The police have two main types of uniforms, type I is used for personnel which primarily undertake indoor work, and type II is used for personnel which primarily undertakes outdoor service. Both types have summer and winter versions, and type I also has a dress uniform version. Both types use black as the dominant color with light blue shirts. Police officers are not armed with firearms during patrolling, but have weapons locked down in the patrol cars. Arming requires permission from the chief of police or someone designated by him. The police use Heckler & Koch MP5 submachine guns and Heckler & Koch P30 semi-automatic pistols. Specially-trained forces use Diemaco C8 assault rifles. Norwegian police officers do not use electroshock weapons.

Previously the police used a decentralized information technology system developed during the mid-1990s. As late as 2012 servers were still being run with Windows NT 4.0 from 1996 and log-on times were typically twenty minutes. The new IT-system D#2 was introduced in 2011 and will have been taken into use by all divisions by 2012. D#2 will be operated by ErgoGroup and will have two redundant server centers. Personnel have access to the system via thin clients. The police have a system to raise a national alarm to close border crossings and call in reserve personnel. The one time it was activated the message was not received by any of the indented recipients. Since 2009 it has been possible to report criminal damage and theft of wallets, bicycles and mobile telephones without known perpetrator online.

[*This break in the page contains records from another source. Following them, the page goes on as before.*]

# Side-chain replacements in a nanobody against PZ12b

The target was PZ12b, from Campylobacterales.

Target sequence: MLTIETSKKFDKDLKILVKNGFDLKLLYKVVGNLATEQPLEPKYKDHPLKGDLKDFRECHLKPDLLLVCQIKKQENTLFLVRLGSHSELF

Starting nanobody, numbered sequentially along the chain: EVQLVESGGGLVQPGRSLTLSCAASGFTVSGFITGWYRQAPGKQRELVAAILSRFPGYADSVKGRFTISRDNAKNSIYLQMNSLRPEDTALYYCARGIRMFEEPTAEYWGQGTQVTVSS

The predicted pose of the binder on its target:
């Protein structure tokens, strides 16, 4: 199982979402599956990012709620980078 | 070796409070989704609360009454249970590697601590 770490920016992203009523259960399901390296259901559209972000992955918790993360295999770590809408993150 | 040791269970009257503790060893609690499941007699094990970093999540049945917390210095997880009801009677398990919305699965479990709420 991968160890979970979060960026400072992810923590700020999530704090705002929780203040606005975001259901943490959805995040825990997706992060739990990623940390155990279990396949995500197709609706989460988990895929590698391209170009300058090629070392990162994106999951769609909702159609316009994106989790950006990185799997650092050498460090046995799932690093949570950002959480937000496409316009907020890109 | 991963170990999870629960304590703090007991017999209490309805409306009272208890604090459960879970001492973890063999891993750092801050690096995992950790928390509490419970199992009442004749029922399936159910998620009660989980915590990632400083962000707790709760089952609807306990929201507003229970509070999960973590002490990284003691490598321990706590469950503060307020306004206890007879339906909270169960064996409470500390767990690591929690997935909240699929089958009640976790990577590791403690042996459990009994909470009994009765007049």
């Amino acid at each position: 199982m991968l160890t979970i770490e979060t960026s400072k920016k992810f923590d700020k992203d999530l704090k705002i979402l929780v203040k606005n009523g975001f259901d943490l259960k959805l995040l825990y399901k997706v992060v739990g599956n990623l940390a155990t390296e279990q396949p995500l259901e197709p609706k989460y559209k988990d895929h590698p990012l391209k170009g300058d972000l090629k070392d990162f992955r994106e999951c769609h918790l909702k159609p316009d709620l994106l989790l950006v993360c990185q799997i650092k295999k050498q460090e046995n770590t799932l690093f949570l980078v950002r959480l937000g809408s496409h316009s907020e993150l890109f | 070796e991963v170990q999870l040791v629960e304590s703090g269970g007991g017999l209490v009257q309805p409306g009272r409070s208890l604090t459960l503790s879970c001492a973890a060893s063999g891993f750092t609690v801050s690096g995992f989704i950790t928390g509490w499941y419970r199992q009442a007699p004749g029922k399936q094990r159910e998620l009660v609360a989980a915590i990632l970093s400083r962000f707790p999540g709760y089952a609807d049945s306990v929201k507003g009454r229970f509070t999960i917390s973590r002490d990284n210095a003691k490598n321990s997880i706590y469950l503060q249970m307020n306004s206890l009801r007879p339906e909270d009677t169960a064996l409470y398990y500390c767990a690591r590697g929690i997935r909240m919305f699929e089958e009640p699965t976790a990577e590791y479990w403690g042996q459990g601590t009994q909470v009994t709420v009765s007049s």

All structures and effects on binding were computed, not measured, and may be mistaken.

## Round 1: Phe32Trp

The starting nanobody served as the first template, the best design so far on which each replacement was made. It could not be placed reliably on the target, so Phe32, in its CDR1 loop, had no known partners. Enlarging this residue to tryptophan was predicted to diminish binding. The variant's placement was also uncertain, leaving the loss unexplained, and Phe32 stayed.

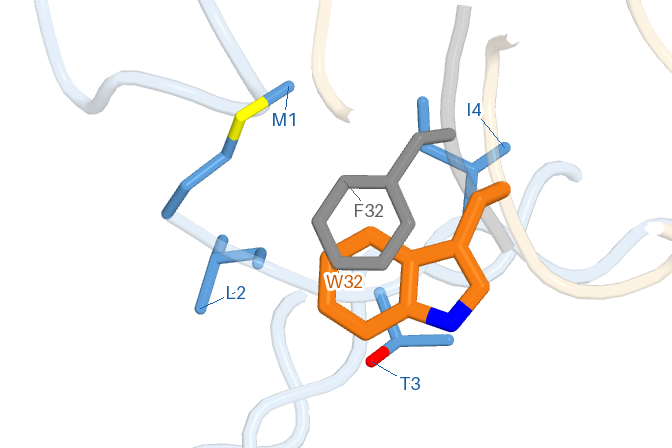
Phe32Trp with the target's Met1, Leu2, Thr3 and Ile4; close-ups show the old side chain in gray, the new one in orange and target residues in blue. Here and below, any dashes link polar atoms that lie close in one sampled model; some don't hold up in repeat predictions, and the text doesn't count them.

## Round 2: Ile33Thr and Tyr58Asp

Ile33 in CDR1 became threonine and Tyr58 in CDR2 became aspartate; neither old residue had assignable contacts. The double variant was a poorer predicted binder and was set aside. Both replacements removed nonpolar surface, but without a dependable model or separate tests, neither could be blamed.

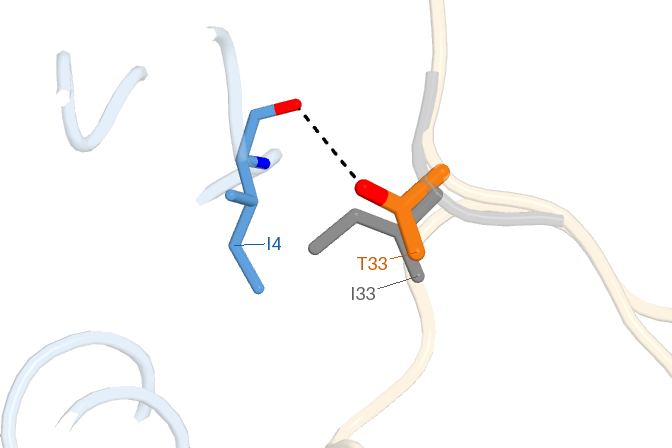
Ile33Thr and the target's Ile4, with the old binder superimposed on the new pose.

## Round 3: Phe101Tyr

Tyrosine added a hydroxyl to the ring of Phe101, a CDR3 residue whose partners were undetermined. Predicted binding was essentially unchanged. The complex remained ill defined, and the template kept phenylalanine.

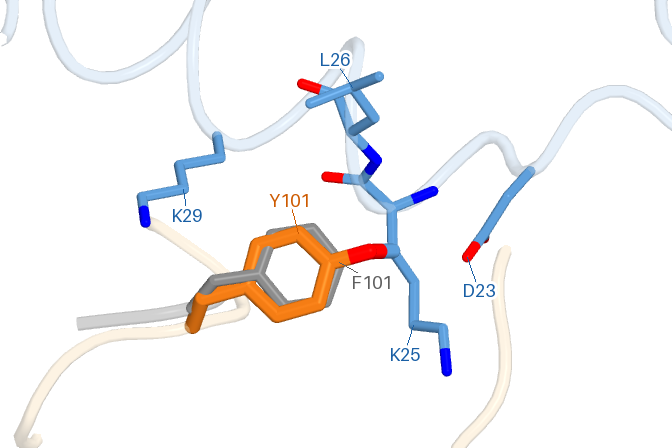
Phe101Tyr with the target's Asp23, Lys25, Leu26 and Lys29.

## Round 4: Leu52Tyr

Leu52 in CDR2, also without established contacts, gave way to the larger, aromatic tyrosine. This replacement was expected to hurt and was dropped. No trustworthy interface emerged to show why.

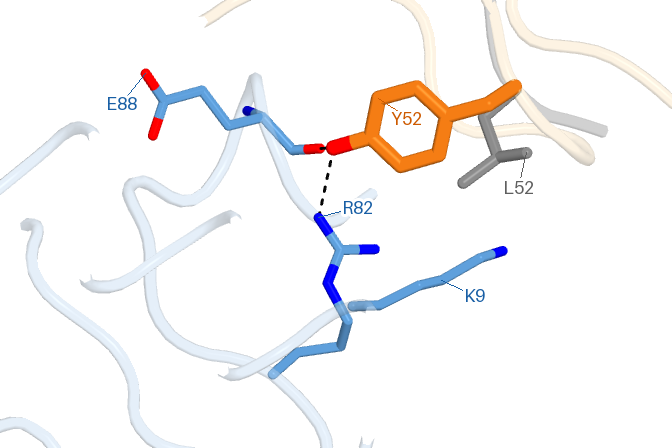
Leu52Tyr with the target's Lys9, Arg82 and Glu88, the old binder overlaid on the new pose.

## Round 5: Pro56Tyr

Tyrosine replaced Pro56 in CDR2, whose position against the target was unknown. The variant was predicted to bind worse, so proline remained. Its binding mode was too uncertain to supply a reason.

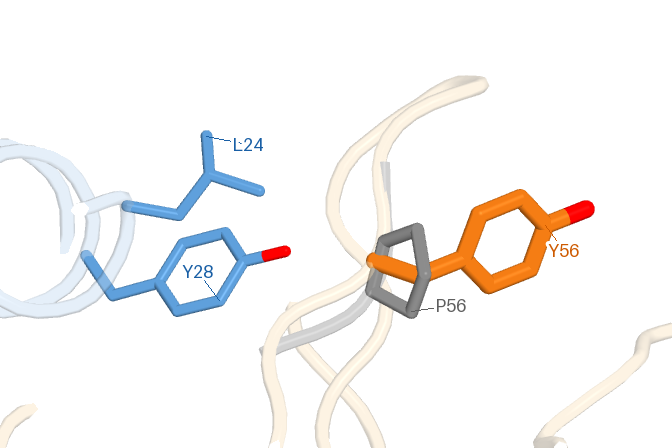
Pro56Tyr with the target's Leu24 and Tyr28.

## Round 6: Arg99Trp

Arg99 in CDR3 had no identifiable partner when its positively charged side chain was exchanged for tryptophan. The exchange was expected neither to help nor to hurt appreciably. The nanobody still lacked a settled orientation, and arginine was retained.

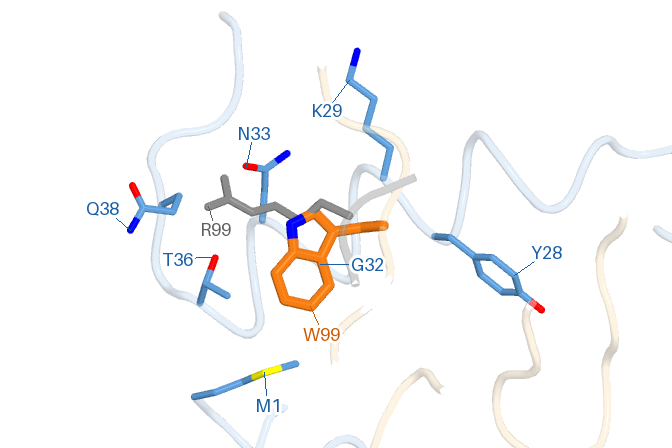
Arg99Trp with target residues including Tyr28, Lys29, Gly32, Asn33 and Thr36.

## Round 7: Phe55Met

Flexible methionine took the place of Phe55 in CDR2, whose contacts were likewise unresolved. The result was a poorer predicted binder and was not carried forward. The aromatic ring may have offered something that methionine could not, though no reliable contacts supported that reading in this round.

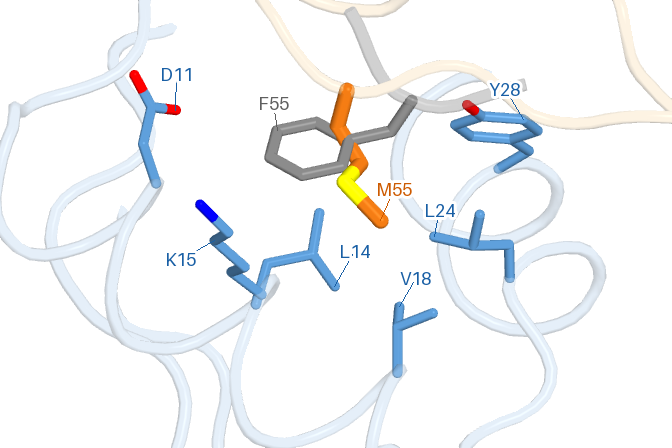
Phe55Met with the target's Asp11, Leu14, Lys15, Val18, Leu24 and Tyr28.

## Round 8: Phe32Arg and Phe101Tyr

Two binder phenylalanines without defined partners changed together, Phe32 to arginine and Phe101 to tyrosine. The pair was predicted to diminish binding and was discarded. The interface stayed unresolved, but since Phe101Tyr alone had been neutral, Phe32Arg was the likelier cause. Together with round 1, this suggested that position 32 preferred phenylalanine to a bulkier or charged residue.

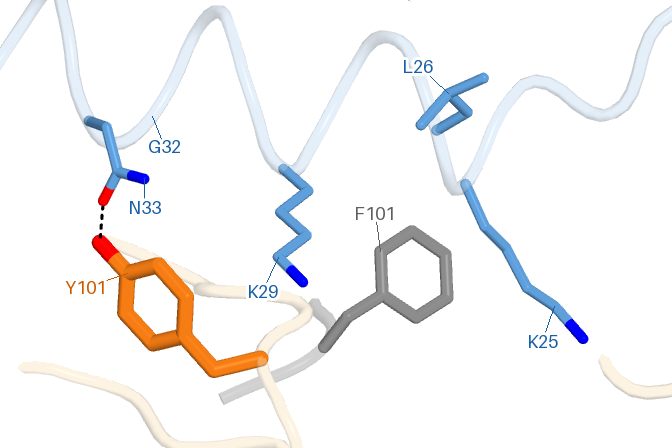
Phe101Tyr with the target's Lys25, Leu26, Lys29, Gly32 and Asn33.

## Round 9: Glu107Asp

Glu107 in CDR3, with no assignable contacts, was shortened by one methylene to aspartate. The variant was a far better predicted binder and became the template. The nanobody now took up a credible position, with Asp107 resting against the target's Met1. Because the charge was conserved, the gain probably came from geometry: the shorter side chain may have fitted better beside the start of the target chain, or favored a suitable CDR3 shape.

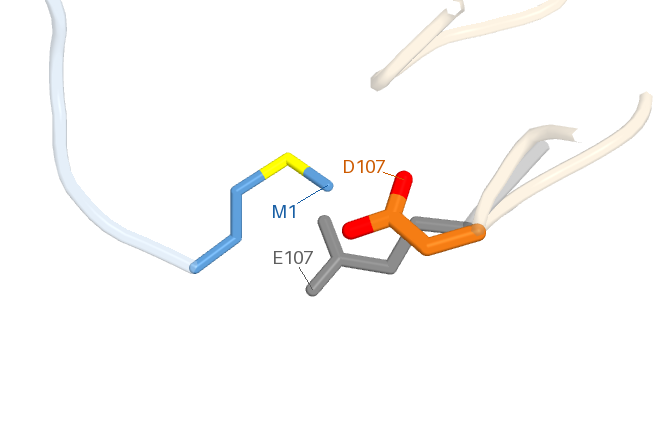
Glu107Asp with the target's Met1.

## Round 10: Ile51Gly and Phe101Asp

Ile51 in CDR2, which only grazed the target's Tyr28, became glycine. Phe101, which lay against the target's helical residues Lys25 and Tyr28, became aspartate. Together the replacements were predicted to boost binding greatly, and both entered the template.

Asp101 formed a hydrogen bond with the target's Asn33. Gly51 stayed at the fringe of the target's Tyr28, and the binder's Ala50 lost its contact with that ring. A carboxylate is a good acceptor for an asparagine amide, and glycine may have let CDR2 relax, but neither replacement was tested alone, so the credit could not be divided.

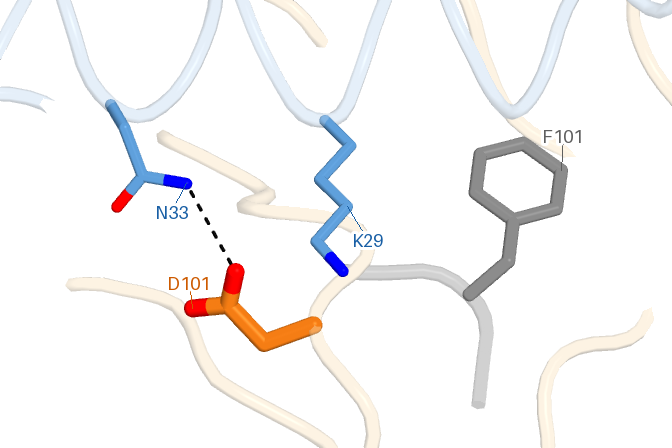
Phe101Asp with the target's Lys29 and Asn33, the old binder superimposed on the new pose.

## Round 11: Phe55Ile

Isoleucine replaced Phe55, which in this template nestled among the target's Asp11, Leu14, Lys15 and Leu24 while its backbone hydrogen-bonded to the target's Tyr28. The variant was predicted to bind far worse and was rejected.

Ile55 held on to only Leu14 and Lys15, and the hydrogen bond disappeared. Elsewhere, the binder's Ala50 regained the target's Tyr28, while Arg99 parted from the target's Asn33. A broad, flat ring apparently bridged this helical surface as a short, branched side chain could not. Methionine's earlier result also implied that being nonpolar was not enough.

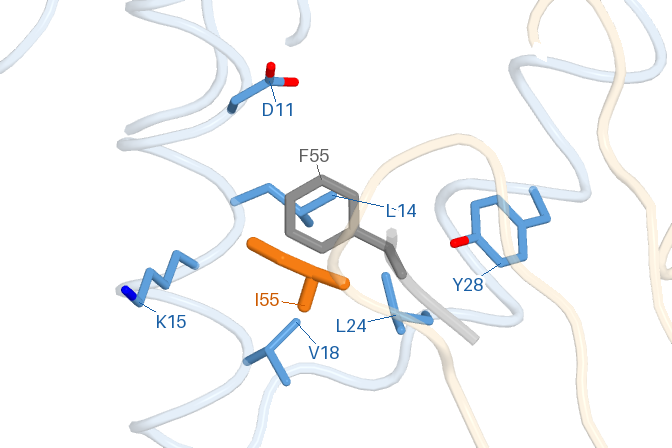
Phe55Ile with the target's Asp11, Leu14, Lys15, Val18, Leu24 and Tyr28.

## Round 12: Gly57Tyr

The Norwegian Public Safety Radio has been installed in Oslo, Østfold, Akershus and southern Buskerud. The system is uses Terrestrial Trunked Radio and allows for a common public safety network for all emergency agencies. Features include authentication, encryption and possibilities to transmit data traffic. As the system is rolled out, central parts will receive transmission speeds of 163 kbit/s. The rest of the country uses an analog radio system specific for each police district. In addition to lack of interoperability with paramedics and fire fighters, none of the systems are encrypted, forcing police officers to rely heavily on GSM-based mobile telephones for dispatch communication when transmitting sensitive information. Police cars lack GPS navigation devices and mobile data terminal. Instead, all communication must be radioed to the dispatcher at the joint operations center, and officers must rely on printed road atlases for navigation. In contrast, navigation and terminal equipment was finished installed in ambulances and fire trucks in 2003. The Norwegian Public Safety Radio is scheduled for completion in 2015.